◆ What the exercise asks ◆
Go through the data below line by line and report how many lines contain "Glycine", giving only that figure.

........

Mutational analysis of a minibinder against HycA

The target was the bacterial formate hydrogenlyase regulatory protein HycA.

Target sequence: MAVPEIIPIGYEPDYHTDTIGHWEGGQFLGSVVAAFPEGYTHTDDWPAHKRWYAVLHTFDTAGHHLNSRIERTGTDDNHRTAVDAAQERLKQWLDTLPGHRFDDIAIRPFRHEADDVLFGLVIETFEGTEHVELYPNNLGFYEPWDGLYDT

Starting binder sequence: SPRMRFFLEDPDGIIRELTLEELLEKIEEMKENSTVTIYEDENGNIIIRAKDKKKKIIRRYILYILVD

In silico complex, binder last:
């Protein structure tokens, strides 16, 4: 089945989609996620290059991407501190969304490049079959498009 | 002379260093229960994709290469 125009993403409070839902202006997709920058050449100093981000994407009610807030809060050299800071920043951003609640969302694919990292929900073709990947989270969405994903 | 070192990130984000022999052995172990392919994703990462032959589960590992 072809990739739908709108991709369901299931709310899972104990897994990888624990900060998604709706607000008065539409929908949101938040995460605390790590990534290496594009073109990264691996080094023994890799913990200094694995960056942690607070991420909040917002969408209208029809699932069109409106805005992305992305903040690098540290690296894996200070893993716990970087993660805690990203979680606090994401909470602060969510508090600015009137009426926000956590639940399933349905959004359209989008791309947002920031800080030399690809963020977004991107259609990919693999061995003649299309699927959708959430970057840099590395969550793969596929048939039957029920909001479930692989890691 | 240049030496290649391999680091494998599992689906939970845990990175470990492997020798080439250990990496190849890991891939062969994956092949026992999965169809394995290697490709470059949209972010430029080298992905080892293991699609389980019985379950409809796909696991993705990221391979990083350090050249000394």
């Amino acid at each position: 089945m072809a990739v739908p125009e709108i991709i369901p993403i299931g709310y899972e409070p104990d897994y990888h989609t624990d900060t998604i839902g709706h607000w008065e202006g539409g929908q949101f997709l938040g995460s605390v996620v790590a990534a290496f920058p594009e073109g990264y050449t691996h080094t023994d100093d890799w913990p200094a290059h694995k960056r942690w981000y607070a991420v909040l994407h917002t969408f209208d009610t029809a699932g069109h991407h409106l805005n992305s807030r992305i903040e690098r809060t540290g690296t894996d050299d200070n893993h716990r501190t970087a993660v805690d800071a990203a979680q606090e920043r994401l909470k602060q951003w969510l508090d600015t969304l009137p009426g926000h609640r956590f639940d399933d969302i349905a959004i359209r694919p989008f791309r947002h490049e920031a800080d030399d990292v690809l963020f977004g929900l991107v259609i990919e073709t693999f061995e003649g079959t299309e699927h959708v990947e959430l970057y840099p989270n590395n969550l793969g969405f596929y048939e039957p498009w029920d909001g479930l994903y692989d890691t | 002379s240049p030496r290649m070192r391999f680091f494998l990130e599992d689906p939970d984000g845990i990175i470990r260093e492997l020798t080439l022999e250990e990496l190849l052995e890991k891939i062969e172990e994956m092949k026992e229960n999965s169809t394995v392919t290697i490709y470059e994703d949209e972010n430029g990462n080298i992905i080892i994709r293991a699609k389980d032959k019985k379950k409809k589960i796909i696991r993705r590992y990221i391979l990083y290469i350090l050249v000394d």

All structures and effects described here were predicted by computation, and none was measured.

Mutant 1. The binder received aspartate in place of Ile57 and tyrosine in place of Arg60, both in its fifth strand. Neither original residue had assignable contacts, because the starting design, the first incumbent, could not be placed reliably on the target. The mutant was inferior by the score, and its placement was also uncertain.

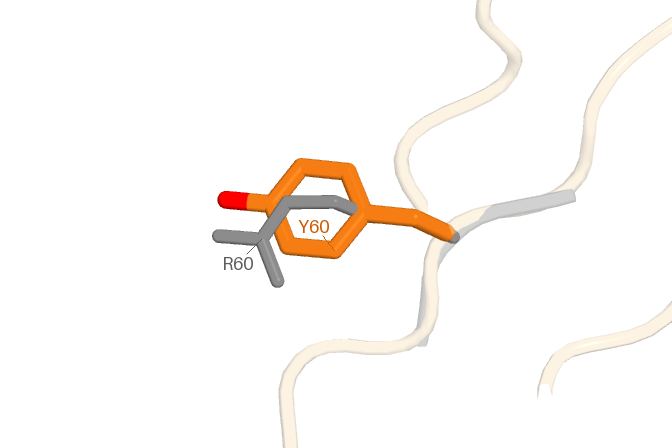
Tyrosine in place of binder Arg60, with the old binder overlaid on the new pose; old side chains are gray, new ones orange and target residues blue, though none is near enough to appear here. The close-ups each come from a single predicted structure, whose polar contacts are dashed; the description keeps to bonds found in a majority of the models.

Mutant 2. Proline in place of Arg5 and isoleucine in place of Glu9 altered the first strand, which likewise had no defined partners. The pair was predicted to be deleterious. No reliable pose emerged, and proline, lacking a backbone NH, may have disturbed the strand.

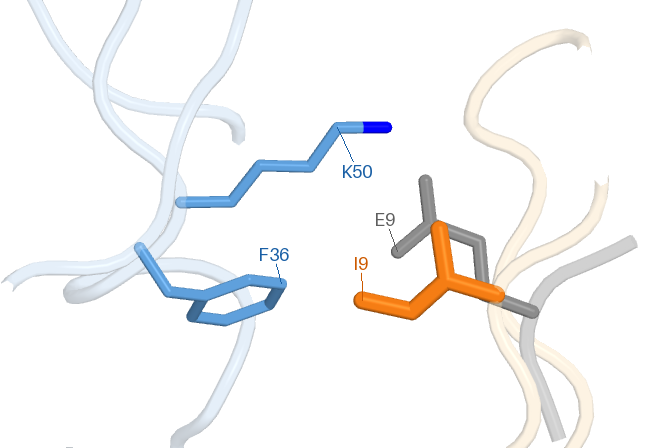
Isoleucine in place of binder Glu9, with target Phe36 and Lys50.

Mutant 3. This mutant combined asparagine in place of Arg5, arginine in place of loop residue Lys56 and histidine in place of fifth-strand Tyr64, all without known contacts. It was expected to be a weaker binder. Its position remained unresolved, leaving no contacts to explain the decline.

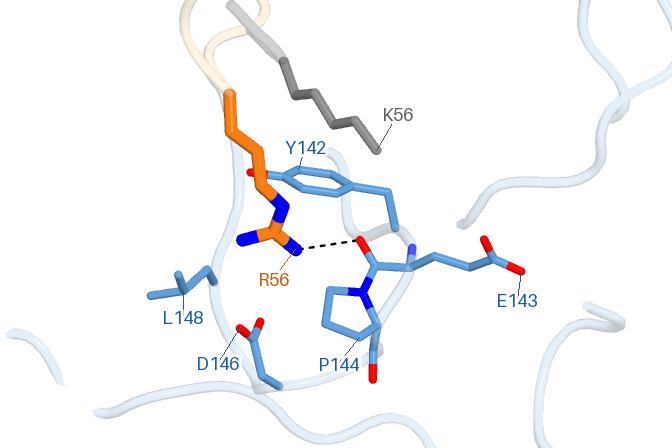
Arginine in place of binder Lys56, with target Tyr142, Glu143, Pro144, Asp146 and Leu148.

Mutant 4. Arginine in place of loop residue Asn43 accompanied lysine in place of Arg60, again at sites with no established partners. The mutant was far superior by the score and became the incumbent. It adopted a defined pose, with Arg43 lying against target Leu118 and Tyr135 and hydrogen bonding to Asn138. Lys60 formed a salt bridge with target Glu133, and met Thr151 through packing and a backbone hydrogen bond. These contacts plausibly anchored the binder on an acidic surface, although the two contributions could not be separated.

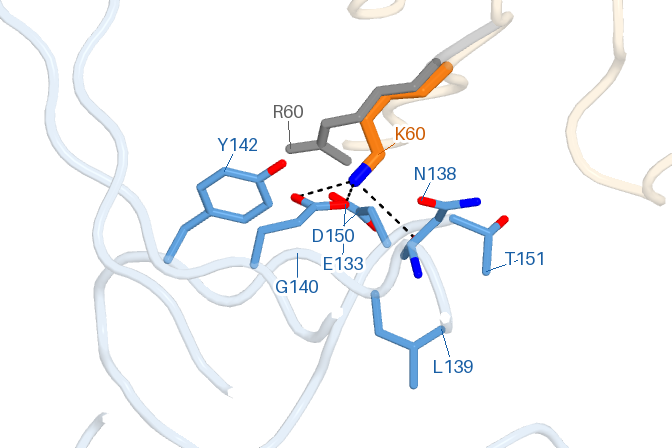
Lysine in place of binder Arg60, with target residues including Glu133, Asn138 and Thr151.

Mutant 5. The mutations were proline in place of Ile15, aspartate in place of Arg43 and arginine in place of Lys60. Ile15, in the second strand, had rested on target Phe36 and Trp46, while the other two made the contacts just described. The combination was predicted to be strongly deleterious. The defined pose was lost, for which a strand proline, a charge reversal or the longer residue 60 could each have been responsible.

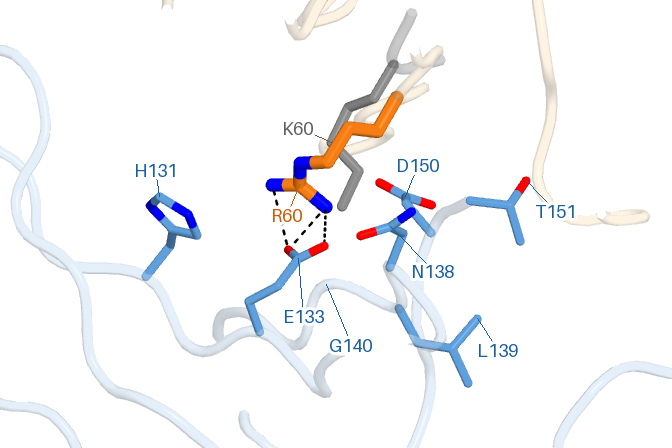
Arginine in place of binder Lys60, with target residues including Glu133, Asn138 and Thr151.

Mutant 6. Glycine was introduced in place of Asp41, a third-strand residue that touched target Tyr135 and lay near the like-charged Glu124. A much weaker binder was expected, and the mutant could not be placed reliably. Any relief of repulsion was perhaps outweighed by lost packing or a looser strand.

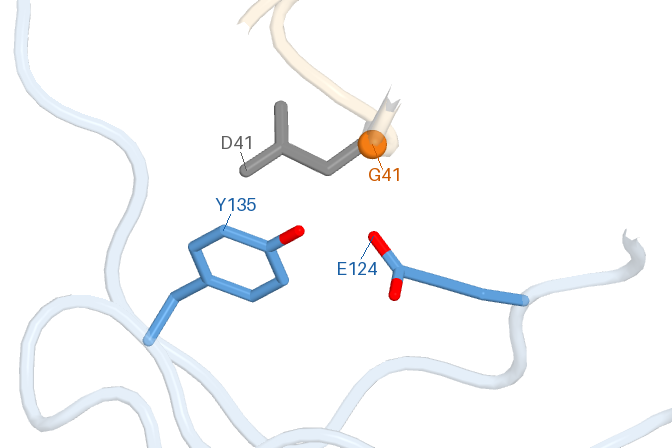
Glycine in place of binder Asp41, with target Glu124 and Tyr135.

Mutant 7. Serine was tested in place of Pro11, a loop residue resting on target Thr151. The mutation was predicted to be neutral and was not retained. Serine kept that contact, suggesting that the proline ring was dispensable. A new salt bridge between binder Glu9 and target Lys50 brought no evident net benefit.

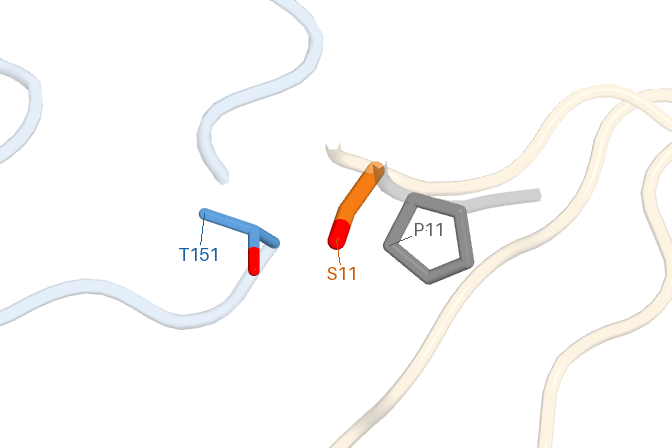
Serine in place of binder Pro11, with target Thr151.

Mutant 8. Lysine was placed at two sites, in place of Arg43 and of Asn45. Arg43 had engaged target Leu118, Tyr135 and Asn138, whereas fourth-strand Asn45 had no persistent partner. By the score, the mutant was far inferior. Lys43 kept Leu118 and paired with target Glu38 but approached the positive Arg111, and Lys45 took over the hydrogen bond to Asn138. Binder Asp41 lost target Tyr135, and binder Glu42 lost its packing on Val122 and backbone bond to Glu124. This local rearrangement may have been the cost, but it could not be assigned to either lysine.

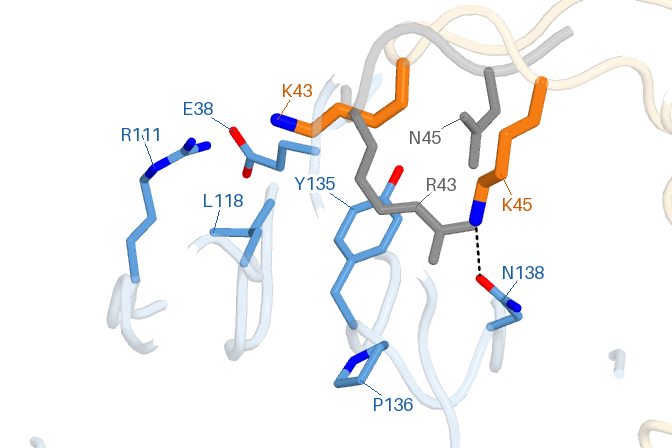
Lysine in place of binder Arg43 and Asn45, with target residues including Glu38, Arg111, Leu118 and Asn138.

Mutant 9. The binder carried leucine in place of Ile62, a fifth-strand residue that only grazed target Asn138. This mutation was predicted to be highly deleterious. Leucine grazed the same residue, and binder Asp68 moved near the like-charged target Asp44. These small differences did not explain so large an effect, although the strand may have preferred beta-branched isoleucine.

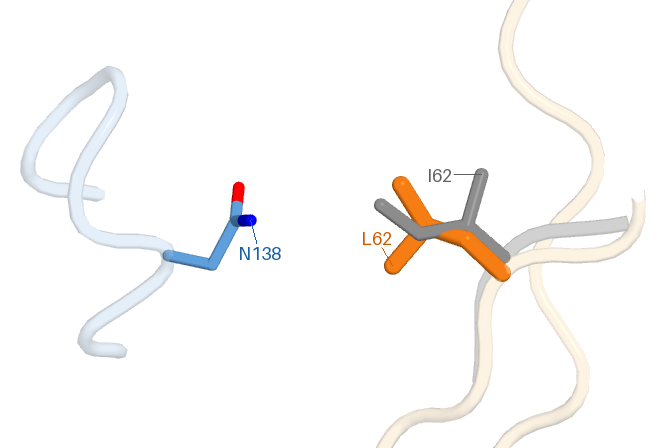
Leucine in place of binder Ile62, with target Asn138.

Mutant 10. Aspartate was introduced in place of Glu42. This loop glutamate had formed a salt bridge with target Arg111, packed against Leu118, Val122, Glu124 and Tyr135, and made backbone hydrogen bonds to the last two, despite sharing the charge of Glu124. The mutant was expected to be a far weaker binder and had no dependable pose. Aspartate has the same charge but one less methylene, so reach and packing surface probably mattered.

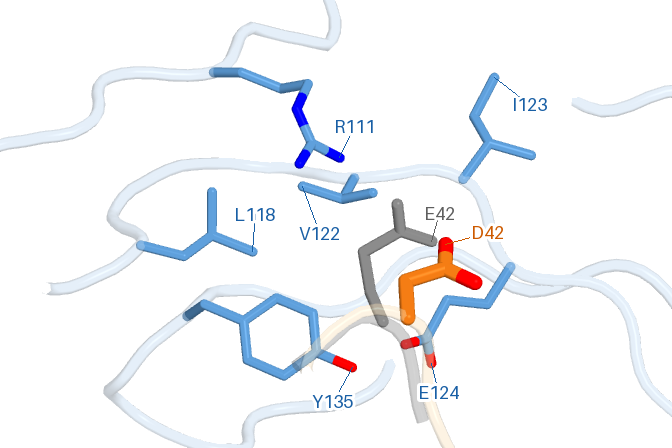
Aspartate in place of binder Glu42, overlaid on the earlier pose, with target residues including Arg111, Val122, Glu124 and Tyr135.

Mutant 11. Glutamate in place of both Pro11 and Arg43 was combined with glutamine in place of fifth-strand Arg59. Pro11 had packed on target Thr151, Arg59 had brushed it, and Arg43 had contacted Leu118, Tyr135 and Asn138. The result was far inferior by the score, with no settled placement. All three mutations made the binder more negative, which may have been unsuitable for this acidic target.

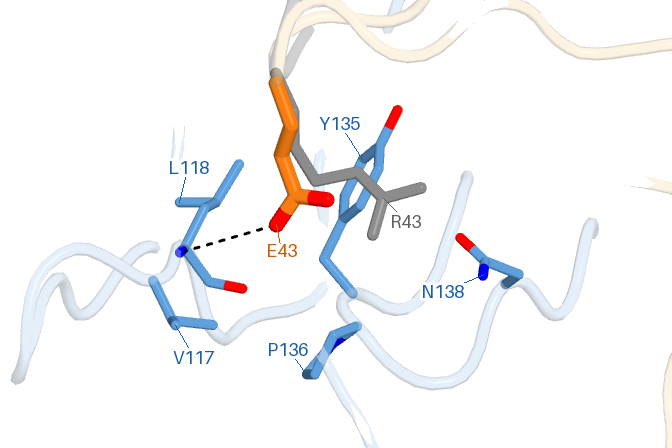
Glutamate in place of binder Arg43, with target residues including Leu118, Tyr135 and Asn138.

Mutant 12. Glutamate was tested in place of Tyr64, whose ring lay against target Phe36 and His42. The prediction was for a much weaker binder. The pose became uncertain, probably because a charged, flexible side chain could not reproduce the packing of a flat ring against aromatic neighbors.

........

◆ Task result ◆
2